**Problem to work on**
Give again, word for word, every line in the entries below from the line with "User: A lone" up to and including the line with "In silico complex, binder", and no other line.

**Dataset records**

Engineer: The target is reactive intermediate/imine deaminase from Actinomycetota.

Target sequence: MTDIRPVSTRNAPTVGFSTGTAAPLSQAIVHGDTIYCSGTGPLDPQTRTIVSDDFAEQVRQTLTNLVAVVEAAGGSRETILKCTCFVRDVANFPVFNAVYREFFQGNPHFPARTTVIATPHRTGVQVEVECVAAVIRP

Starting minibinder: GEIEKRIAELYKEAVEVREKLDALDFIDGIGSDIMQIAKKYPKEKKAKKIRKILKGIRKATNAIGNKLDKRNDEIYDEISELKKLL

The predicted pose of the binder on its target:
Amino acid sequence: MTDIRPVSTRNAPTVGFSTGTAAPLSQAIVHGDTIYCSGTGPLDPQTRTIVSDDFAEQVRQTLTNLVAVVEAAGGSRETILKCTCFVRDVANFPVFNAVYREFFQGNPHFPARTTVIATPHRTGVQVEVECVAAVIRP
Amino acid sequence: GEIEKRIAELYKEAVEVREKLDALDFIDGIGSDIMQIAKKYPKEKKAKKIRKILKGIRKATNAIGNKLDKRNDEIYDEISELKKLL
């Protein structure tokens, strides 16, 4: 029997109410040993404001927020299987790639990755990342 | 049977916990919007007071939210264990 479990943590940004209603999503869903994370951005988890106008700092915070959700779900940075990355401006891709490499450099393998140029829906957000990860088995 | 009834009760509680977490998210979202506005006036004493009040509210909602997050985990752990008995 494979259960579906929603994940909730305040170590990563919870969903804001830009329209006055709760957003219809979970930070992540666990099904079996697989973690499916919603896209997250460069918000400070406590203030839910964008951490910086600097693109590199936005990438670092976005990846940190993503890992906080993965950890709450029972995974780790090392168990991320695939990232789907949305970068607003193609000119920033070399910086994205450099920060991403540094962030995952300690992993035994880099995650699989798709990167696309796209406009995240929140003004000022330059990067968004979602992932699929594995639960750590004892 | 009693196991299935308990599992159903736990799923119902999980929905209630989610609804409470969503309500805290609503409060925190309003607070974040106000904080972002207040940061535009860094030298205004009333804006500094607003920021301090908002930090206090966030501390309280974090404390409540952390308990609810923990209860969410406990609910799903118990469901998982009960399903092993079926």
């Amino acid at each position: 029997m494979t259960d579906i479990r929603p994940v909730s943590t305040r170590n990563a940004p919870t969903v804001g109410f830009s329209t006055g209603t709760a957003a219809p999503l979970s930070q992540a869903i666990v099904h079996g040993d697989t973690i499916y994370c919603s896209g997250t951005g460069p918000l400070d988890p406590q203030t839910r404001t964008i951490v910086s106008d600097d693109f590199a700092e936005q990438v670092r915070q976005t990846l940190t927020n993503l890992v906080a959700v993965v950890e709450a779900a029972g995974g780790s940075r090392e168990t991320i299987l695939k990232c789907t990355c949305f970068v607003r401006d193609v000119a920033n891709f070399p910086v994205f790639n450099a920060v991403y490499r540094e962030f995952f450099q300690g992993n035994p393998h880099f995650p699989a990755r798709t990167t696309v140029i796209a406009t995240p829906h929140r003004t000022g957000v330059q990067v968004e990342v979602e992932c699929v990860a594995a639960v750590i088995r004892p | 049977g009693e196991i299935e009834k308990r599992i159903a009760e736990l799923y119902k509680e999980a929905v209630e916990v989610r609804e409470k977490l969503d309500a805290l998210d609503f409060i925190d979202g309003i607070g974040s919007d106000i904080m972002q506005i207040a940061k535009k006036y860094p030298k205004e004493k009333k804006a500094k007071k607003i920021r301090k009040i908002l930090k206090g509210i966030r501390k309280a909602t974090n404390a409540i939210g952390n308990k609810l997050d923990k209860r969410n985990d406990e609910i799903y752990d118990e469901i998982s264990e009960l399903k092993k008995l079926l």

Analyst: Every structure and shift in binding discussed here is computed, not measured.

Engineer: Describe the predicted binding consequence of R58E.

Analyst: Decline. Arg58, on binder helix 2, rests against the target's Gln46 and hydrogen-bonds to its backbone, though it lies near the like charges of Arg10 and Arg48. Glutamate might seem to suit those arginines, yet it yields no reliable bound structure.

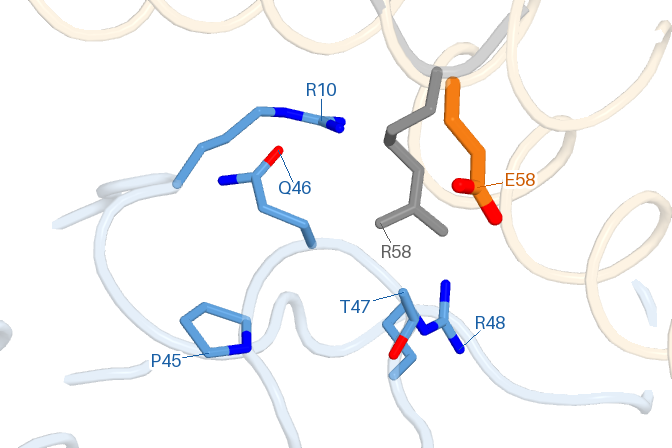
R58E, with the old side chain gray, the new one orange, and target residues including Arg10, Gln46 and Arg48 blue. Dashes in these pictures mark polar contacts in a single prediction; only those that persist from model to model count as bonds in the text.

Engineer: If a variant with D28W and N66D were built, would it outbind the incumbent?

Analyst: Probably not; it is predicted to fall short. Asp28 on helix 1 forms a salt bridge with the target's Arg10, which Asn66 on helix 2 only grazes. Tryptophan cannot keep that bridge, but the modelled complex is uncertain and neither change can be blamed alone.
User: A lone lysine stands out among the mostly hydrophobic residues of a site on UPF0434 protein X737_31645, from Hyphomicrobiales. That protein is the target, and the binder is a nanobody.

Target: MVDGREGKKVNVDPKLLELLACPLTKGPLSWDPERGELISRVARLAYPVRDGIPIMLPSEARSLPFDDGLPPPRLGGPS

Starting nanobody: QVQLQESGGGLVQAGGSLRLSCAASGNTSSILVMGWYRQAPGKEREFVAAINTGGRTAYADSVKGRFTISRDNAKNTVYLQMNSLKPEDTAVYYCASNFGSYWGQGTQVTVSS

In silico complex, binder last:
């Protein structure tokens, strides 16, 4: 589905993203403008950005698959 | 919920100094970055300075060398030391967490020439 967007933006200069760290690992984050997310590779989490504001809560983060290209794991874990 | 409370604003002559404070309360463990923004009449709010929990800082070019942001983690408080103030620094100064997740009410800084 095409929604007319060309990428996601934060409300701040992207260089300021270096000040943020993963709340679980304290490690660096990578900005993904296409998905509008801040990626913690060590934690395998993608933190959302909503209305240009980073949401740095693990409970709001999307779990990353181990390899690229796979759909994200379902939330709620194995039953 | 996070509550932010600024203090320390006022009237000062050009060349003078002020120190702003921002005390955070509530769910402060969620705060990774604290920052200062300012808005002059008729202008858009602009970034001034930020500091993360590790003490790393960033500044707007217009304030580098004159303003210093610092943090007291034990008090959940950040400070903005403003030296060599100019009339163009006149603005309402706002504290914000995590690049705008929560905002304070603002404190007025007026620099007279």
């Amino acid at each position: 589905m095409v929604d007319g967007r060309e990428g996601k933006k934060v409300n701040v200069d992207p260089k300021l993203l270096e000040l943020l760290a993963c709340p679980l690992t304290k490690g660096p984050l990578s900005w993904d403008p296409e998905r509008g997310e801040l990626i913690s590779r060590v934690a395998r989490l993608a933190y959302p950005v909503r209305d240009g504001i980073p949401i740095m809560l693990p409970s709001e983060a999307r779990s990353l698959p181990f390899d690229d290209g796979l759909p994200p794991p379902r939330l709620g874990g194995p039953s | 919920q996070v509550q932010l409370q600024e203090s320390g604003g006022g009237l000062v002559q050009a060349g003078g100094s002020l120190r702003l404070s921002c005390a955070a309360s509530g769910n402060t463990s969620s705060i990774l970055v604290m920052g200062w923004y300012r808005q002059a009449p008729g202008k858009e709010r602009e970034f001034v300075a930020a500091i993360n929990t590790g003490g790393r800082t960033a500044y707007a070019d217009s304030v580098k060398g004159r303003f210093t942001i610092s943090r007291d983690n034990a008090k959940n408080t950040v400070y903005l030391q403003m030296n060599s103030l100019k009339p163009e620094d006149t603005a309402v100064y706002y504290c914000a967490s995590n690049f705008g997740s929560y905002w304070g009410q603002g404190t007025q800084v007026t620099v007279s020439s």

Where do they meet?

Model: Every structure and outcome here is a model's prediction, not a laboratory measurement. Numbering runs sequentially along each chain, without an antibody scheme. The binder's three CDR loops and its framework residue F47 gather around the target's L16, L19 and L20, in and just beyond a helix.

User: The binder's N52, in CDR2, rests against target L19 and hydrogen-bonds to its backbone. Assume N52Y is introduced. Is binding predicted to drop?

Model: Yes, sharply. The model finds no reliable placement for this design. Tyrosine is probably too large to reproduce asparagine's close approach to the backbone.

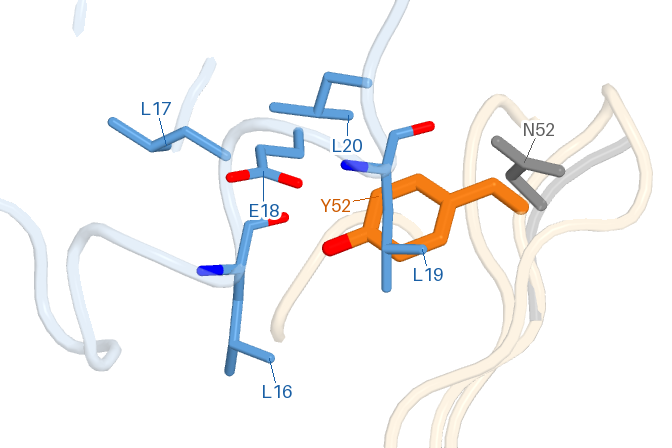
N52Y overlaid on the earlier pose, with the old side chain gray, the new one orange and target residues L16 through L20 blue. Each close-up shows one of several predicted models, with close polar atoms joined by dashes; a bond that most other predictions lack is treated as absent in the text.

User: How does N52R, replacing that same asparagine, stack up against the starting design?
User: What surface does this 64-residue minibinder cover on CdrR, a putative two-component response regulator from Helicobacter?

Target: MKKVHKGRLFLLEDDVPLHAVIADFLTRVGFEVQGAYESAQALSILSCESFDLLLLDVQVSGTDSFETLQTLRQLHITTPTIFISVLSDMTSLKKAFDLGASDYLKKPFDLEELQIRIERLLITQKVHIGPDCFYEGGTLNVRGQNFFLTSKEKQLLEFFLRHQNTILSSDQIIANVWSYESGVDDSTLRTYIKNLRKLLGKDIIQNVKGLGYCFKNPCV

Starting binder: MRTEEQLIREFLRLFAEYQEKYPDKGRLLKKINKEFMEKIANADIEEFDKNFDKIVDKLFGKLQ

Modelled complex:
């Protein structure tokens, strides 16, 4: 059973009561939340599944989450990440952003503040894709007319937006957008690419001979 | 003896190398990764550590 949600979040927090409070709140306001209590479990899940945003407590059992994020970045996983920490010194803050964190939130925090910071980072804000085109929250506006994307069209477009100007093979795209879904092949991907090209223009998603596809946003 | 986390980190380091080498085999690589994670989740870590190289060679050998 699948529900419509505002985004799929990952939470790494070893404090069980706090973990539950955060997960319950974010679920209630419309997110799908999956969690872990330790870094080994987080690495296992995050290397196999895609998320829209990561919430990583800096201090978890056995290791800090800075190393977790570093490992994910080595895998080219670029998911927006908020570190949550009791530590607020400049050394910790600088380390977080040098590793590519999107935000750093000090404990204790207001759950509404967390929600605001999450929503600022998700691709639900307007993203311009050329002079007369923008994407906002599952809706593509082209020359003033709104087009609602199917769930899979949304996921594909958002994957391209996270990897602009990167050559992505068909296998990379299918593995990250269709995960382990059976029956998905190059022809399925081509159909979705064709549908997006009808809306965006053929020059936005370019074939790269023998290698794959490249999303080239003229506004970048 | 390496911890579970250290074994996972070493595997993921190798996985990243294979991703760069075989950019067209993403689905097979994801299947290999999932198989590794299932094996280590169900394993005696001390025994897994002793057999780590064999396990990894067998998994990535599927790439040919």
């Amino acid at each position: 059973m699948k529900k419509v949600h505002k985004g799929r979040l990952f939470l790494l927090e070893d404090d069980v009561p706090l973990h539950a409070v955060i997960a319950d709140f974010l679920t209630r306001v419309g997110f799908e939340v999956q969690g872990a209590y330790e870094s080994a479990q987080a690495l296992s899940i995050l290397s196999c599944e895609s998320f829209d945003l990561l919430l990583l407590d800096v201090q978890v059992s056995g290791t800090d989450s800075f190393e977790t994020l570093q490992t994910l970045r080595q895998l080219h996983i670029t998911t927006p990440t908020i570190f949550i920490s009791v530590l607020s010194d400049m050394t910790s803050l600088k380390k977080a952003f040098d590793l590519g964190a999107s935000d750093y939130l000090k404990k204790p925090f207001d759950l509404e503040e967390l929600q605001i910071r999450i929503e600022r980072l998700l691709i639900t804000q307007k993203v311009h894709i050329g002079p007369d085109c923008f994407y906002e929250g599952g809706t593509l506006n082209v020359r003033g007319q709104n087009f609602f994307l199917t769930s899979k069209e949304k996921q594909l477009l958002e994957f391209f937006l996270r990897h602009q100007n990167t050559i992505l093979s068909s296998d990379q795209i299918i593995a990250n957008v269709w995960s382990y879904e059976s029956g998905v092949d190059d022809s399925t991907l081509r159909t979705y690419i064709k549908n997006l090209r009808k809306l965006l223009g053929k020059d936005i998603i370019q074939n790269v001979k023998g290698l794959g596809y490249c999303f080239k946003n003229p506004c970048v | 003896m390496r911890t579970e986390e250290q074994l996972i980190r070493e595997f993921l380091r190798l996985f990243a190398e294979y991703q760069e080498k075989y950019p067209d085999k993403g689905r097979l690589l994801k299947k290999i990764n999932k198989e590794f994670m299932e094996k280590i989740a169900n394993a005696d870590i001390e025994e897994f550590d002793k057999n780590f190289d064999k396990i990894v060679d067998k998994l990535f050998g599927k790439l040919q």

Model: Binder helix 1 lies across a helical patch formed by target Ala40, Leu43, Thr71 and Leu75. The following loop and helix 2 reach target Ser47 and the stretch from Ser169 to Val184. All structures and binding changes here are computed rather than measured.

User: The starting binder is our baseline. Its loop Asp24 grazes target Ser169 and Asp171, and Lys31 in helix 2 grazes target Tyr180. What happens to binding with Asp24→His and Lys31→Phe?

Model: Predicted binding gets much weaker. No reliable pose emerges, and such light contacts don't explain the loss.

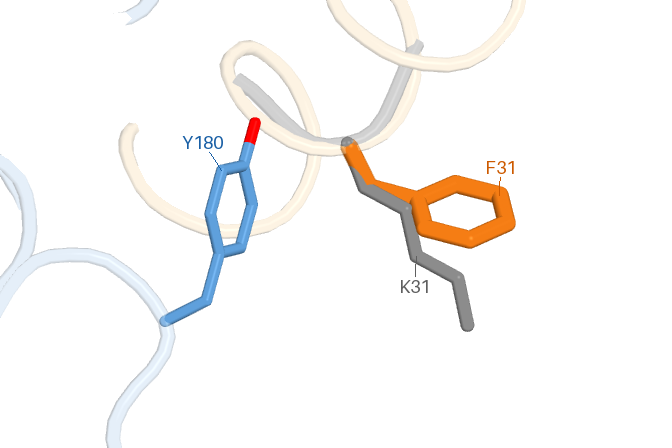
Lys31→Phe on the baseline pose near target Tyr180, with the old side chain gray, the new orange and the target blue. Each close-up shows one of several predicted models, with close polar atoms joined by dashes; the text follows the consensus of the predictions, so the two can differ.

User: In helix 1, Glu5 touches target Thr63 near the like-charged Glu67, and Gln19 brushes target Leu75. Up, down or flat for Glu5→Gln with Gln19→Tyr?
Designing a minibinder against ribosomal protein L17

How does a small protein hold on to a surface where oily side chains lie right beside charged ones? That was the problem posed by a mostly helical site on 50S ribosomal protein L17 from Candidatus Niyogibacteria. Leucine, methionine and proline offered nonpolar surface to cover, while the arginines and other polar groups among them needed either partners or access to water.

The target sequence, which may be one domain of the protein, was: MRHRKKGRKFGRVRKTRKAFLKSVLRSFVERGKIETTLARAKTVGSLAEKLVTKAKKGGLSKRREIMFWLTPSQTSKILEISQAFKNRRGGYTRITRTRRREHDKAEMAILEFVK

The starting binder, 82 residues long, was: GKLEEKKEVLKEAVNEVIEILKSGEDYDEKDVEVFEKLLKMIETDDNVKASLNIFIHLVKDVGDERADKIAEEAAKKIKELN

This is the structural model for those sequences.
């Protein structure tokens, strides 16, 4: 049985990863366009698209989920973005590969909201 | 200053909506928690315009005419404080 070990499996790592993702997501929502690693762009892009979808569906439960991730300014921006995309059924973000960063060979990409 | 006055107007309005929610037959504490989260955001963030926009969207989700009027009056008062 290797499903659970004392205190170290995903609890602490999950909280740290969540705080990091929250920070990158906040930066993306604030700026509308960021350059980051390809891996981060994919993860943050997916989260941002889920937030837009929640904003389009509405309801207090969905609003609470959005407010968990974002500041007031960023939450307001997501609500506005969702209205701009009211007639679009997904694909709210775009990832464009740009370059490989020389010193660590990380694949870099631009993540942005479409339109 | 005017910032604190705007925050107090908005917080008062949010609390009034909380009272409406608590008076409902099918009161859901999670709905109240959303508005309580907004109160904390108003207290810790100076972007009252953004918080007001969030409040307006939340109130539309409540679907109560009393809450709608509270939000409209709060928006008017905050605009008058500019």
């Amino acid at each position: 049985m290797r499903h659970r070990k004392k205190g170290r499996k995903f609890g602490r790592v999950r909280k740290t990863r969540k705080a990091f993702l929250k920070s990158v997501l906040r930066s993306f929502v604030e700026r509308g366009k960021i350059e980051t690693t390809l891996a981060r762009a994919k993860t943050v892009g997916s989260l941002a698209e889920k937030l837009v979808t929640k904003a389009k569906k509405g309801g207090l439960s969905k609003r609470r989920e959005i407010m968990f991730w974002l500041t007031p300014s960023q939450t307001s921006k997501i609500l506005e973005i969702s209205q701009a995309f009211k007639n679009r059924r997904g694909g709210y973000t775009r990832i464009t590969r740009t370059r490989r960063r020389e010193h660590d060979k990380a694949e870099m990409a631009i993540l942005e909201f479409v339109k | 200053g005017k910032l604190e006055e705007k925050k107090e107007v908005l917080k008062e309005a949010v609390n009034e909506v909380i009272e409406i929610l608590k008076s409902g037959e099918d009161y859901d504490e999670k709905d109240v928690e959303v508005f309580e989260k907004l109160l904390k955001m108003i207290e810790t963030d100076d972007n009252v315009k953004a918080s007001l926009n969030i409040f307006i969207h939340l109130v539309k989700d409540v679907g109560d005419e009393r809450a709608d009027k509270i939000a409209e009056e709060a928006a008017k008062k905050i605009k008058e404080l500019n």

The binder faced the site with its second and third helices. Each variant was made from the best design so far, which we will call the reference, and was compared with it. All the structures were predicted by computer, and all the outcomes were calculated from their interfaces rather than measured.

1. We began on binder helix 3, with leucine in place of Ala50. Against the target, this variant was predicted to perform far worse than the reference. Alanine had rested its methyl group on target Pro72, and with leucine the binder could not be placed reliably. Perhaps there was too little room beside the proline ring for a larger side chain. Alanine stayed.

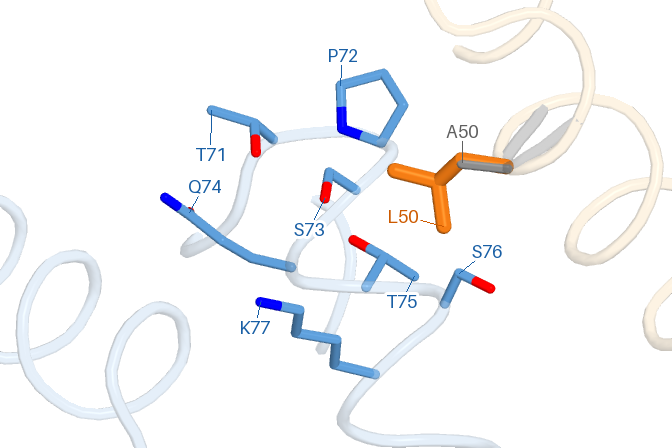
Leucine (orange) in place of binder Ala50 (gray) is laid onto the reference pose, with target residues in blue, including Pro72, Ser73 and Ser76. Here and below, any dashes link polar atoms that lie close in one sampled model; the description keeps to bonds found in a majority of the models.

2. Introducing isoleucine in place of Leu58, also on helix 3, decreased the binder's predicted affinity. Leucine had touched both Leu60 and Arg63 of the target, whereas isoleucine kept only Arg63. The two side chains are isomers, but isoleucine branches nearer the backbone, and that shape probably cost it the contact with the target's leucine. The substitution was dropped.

**Result below**
User: A lone lysine stands out among the mostly hydrophobic residues of a site on UPF0434 protein X737_31645, from Hyphomicrobiales. That protein is the target, and the binder is a nanobody.

Target: MVDGREGKKVNVDPKLLELLACPLTKGPLSWDPERGELISRVARLAYPVRDGIPIMLPSEARSLPFDDGLPPPRLGGPS

Starting nanobody: QVQLQESGGGLVQAGGSLRLSCAASGNTSSILVMGWYRQAPGKEREFVAAINTGGRTAYADSVKGRFTISRDNAKNTVYLQMNSLKPEDTAVYYCASNFGSYWGQGTQVTVSS

In silico complex, binder last:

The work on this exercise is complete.